Gestantes transmitem proteção de vacinas para bebês, diz estudo

Recém-nascidos testados tinham anticorpos contra a covid-19 depois que mães foram vacinadas com imunizantes da Pfizer e da Moderna
Vacinação de gestantes: dados mostram “níveis muito encorajadores de anticorpos no sangue do cordão umbilical” (Agência Estado/SAULO ANGELO/FUTURA PRESS)
Vacinação de gestantes: dados mostram “níveis muito encorajadores de anticorpos no sangue do cordão umbilical” (Agência Estado/SAULO ANGELO/FUTURA PRESS)
Por Anushree Dave, da BloombergPublicado em 22/09/2021 18:38 | Última atualização em 22/09/2021 18:38Tempo de Leitura: 3 min de leitura

Gestantes imunizadas com vacinas de RNA mensageiro transmitem altos níveis de anticorpos para os bebês, segundo estudo publicado na quarta-feira no American Journal of Obstetrics & Gynecology - Maternal Fetal Medicine.

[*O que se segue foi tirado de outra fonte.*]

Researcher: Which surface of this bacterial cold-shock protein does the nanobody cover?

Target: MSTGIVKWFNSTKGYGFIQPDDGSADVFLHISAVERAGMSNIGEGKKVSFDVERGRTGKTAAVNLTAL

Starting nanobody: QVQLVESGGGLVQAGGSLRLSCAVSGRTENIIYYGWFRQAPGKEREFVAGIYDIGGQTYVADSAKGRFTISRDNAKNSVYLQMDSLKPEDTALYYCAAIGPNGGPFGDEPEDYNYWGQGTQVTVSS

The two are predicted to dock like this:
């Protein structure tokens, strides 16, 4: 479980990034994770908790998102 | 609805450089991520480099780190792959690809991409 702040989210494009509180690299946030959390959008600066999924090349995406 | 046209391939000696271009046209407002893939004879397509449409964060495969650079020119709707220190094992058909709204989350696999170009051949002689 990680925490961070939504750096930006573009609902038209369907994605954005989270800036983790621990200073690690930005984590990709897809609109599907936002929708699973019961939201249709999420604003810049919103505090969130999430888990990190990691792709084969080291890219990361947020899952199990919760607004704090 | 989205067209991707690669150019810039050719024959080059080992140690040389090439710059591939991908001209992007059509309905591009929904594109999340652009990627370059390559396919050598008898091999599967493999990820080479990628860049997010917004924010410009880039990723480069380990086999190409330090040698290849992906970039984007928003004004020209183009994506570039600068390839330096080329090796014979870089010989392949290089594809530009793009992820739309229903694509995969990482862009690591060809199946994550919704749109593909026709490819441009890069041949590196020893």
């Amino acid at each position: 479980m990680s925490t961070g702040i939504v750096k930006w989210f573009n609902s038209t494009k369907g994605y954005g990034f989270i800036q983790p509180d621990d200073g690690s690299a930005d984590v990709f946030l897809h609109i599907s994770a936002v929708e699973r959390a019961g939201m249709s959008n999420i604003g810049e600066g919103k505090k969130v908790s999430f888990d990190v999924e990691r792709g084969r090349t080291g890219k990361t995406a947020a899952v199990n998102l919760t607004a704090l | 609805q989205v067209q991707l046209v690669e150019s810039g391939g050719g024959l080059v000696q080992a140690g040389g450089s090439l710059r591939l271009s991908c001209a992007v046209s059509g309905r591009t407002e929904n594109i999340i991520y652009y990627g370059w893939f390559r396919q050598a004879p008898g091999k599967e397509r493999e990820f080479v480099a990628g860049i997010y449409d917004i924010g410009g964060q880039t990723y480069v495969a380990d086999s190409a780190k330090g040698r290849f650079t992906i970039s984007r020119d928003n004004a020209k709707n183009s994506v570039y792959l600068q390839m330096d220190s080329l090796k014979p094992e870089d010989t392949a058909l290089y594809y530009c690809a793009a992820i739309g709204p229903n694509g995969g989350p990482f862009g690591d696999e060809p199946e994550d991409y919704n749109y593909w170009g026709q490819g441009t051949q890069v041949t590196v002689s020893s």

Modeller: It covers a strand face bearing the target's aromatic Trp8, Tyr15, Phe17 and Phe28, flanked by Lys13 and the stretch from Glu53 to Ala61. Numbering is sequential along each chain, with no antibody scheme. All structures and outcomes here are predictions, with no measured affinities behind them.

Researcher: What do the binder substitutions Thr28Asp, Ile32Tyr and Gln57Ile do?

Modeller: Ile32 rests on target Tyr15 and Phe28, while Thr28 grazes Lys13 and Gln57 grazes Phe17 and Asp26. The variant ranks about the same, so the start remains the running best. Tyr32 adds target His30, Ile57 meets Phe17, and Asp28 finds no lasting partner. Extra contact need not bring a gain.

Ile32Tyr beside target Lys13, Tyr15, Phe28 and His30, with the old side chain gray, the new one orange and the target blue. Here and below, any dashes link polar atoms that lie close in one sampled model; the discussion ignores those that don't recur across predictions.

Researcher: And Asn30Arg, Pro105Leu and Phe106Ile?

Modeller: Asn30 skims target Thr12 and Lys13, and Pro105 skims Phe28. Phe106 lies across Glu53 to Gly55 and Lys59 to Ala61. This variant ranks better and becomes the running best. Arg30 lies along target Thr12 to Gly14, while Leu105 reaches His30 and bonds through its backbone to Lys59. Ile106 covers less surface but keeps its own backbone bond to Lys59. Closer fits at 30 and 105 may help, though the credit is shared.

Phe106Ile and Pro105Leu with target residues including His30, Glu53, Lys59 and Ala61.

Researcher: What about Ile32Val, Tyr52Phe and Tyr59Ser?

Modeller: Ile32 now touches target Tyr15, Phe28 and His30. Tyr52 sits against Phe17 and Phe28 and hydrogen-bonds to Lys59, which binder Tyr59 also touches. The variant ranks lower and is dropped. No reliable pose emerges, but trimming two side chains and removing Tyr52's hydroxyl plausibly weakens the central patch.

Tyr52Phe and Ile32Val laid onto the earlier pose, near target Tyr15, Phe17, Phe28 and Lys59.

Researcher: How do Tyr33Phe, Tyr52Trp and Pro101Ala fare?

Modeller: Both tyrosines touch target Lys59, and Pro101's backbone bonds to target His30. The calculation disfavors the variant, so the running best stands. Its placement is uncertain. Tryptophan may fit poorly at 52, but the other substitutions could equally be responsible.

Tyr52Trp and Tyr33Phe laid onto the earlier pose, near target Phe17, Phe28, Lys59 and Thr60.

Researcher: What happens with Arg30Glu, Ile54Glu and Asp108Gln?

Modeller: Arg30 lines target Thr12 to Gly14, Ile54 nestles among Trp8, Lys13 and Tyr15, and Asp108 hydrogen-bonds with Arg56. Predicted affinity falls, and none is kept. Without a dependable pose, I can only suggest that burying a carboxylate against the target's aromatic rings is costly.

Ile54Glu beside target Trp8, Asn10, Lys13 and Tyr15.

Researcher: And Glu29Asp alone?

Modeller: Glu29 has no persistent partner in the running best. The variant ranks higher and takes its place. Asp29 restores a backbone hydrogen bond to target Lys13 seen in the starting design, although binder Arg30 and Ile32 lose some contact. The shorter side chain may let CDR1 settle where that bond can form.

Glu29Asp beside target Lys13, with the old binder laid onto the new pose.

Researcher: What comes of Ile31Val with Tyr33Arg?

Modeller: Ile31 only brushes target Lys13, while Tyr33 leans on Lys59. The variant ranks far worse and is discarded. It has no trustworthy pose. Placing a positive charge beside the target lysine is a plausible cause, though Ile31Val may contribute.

O estudo — um dos primeiros a medir os níveis de anticorpos no sangue do cordão umbilical para distinguir se a imunidade é resultante da infecção ou de vacinas — revelou que 36 recém-nascidos testados no nascimento tinham anticorpos contra a Covid-19 depois que as mães foram vacinadas com imunizantes da Pfizer-BioNTech ou da Moderna.

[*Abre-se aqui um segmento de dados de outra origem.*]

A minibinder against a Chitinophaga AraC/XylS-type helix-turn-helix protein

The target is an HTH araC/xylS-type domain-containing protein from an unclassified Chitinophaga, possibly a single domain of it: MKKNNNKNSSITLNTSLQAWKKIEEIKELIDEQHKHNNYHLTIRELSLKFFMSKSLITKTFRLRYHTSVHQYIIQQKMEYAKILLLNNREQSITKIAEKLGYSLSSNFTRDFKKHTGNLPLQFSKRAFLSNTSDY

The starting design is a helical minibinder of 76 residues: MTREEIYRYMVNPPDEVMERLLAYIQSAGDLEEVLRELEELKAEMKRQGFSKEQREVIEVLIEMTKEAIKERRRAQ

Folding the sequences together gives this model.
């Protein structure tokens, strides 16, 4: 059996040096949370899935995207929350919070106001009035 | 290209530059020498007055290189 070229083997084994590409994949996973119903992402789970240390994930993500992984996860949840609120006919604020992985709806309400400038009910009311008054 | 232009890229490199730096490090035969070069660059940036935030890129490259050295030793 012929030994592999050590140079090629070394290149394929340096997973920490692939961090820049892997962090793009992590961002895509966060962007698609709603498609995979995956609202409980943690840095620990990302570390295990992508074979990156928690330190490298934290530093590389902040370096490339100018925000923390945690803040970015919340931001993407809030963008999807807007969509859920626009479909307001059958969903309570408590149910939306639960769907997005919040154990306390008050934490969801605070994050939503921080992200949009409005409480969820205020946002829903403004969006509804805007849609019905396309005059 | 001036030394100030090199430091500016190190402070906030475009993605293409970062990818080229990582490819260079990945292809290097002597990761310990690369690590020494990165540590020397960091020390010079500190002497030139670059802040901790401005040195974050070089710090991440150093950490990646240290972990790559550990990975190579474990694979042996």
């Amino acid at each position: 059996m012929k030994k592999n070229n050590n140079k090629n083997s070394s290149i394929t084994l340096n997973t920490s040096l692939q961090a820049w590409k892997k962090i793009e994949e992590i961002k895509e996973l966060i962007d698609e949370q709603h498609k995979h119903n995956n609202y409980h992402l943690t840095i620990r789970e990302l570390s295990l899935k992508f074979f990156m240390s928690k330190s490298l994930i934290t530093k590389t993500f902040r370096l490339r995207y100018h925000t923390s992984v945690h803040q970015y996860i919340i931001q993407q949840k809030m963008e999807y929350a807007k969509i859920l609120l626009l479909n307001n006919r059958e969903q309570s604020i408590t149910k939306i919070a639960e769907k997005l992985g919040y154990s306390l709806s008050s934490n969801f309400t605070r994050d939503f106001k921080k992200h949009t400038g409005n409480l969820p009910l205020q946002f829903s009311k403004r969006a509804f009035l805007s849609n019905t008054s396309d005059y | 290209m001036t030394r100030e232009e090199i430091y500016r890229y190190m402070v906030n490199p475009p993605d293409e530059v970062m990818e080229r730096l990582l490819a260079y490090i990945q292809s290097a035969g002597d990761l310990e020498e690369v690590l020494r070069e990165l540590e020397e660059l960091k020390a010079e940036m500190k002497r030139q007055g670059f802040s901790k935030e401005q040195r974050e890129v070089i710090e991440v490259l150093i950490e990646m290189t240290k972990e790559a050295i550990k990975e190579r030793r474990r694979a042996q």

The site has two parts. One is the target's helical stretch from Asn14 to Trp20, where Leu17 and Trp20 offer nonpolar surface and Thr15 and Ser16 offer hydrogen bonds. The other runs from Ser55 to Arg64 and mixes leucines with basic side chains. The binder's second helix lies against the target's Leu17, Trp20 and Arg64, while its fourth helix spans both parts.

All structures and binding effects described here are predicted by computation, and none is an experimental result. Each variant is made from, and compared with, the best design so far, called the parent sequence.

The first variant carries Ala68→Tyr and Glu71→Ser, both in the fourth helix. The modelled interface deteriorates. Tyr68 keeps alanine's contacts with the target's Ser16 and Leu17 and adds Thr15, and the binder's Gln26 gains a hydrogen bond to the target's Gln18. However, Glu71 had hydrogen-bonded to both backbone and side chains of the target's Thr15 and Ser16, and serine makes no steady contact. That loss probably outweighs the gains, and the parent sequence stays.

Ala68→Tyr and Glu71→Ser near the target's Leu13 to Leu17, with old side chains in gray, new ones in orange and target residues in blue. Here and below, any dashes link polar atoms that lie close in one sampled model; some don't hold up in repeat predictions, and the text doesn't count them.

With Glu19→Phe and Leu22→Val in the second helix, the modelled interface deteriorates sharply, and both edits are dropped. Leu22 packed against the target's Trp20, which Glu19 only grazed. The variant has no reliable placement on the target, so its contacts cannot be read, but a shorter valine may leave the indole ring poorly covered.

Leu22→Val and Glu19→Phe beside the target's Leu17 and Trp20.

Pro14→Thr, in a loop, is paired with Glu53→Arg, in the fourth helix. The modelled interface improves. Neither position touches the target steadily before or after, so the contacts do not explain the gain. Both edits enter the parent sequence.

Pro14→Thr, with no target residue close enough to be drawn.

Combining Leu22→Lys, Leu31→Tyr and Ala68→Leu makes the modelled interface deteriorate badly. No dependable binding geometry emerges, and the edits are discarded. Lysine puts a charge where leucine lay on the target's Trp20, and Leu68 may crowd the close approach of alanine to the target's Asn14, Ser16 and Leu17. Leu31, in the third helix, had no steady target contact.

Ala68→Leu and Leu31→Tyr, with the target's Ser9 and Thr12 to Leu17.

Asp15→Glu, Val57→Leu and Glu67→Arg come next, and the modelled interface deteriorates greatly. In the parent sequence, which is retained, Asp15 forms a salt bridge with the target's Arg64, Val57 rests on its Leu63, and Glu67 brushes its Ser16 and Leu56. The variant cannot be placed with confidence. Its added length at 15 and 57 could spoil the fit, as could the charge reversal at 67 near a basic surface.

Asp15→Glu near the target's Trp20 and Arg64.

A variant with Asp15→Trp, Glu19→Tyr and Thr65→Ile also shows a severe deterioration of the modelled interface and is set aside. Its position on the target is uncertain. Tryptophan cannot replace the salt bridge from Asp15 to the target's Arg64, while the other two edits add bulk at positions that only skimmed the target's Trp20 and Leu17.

“Não prevíamos isso. Esperávamos mais variabilidade”, disse Ashley Roman, obstetra do NYU Langone Health System e coautora do estudo.

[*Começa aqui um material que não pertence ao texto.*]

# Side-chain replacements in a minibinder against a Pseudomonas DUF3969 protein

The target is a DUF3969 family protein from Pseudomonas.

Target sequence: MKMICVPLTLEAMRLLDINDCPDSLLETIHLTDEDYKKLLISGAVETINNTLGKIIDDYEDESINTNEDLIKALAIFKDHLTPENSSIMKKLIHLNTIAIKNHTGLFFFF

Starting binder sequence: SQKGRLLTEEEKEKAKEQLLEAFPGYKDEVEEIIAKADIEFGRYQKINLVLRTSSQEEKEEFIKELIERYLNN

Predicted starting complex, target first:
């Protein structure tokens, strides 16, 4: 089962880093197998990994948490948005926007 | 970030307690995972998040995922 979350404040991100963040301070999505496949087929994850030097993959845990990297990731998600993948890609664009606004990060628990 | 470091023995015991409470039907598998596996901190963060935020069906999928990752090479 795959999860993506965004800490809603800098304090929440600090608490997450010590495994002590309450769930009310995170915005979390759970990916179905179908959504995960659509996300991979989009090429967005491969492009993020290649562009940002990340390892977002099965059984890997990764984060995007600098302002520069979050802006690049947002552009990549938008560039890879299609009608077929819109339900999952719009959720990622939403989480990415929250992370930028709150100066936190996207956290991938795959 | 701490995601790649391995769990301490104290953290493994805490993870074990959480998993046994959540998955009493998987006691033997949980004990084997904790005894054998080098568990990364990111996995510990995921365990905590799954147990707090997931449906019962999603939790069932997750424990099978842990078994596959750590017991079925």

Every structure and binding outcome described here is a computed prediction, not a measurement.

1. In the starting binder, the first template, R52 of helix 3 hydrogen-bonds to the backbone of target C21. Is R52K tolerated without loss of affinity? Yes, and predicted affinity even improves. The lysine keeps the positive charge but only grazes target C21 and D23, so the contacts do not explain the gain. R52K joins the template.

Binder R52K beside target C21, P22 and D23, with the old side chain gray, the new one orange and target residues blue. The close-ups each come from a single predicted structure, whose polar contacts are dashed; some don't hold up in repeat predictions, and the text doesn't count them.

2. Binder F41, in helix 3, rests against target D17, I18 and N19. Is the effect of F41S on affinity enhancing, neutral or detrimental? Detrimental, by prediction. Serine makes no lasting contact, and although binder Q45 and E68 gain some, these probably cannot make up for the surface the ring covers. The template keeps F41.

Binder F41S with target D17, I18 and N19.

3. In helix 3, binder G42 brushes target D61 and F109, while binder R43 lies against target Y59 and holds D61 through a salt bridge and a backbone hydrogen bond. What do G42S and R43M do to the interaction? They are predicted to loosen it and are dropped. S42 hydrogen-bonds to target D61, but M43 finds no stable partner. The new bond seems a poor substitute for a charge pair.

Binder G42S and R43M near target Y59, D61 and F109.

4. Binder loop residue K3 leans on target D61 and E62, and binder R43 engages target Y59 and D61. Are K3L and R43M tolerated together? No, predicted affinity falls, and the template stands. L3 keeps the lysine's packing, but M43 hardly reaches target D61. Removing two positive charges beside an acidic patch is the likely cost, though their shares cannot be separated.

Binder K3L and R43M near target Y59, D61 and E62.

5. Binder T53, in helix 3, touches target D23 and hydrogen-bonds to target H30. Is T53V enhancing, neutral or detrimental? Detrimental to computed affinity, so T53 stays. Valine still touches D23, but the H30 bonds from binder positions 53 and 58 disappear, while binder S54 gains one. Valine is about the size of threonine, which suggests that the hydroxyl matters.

Os dados podem ajudar a incentivar a vacinação entre gestantes. Apenas 30% das gestantes de 18 a 49 anos estão vacinadas, de acordo com dados de 11 de setembro do Centro de Controle e Prevenção de Doenças, apesar de evidências crescentes da segurança das vacinas no pré-natal. Devido à pequena amostra do estudo, a equipe agora analisa os resultados de um grupo maior, bem como a duração da imunização dos bebês após o nascimento.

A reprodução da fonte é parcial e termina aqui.